Am Aschermittwoch ist alles vorbei

„Am Aschermittwoch ist alles vorbei“, sang Jupp Schmitz schon 1953. Allerdings gilt das nur fürs Karnevalfeiern. Und das auch nicht überall.

Ach ja, der Aschermittwoch. Vorbei die schönen Tage der Ausschweifungen, des Saufens und der Völlerei. Jetzt beginnt die Fastenzeit. Und wem haben wir das mal wieder zu verdanken? Genau, dem Jesus.
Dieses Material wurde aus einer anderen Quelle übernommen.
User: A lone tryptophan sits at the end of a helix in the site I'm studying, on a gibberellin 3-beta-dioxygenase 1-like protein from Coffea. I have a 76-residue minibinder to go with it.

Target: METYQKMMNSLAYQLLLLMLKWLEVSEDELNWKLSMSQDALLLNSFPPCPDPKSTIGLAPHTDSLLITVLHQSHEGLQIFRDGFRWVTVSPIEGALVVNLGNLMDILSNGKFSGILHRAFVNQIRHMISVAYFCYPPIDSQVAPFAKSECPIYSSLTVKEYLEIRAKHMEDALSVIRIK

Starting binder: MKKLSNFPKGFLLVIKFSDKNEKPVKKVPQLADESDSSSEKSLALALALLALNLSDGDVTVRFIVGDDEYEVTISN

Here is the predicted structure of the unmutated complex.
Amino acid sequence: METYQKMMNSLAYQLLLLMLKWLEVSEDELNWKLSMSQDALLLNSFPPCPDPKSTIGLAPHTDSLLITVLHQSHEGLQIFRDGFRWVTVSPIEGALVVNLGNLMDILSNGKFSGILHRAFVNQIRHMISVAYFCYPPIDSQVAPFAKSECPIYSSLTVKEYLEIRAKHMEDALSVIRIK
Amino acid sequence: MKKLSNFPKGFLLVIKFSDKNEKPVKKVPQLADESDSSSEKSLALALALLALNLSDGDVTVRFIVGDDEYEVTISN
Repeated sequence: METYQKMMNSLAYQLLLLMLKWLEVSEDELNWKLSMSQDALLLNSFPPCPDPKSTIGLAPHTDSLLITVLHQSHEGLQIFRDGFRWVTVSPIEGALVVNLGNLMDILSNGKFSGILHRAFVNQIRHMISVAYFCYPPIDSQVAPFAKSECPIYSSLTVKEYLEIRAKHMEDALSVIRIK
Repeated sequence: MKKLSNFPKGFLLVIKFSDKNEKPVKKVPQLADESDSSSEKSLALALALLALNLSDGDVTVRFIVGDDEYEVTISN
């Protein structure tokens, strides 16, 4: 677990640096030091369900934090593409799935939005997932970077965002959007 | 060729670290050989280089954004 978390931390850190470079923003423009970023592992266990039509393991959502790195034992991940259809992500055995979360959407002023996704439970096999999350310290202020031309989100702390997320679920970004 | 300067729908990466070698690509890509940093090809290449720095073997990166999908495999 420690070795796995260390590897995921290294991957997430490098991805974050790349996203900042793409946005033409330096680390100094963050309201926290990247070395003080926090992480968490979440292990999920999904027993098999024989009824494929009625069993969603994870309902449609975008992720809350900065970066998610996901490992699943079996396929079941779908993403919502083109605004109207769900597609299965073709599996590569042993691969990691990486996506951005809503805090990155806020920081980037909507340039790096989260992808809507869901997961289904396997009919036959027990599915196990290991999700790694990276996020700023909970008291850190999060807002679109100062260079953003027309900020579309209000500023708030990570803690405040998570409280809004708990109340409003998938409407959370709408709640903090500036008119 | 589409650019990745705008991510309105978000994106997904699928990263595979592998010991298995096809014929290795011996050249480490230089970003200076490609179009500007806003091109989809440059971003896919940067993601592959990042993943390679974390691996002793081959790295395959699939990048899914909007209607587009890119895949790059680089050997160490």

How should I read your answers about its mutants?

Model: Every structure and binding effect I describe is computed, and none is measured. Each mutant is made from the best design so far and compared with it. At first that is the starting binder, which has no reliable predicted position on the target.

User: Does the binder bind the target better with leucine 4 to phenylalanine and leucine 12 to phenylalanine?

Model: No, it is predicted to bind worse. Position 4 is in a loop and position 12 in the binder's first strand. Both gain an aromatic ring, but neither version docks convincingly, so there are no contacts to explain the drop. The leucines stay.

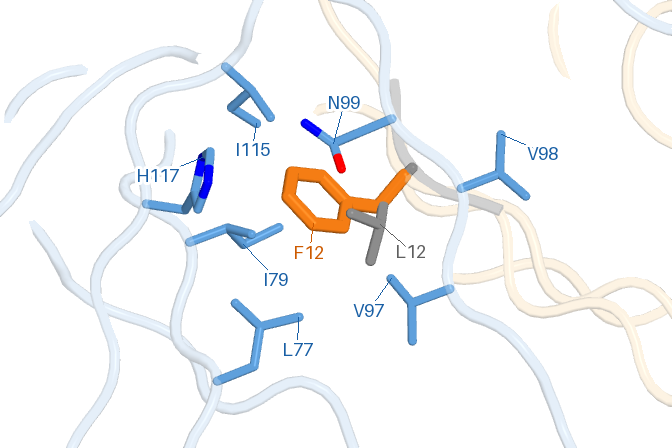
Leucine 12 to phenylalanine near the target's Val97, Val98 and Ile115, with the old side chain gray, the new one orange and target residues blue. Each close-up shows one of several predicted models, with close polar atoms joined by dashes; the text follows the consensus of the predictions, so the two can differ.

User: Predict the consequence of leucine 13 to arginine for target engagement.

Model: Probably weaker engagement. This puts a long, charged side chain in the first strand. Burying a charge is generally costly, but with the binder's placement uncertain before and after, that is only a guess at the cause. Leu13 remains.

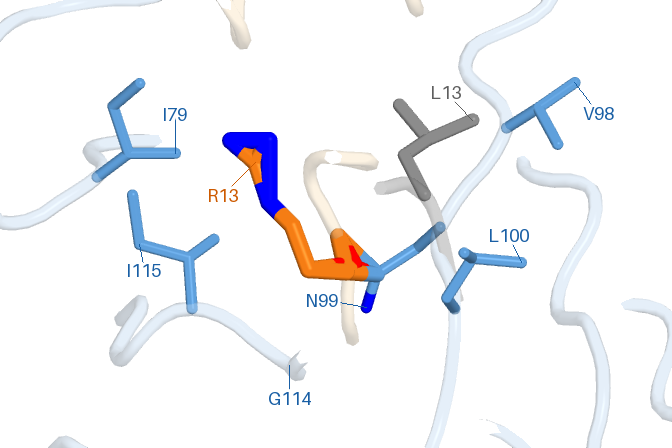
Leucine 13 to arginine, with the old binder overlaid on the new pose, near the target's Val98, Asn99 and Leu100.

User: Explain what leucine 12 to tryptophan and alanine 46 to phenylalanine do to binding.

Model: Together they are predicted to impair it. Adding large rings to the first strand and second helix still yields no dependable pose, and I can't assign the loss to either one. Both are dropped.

So steht’s geschrieben in Matthäus, Kapitel 4: Jesus ging in die Wüste und fastete 40 Tage, bekam dann aber doch Hunger. Da versuchte ihn der Satan zu versuchen. Jesus aber sprach: „Der Mensch lebt nicht von Brot allein.“ Worauf Woody Allen später ergänzte: „Ab und zu braucht er einen Drink.“

Am Aschermittwoch geht’s los

Dem nachzueifern, führte die Kirche eine vierzigtägige Fastenzeit ein, zurückgerechnet vom Ostersonntag. Den religiösen Hintergrund nehmen allerdings immer weniger Menschen ernst. Dagegen finden es immer mehr Menschen wieder hip, ab Aschermittwoch etwas sein zu lassen – aus ganz profanen Gründen.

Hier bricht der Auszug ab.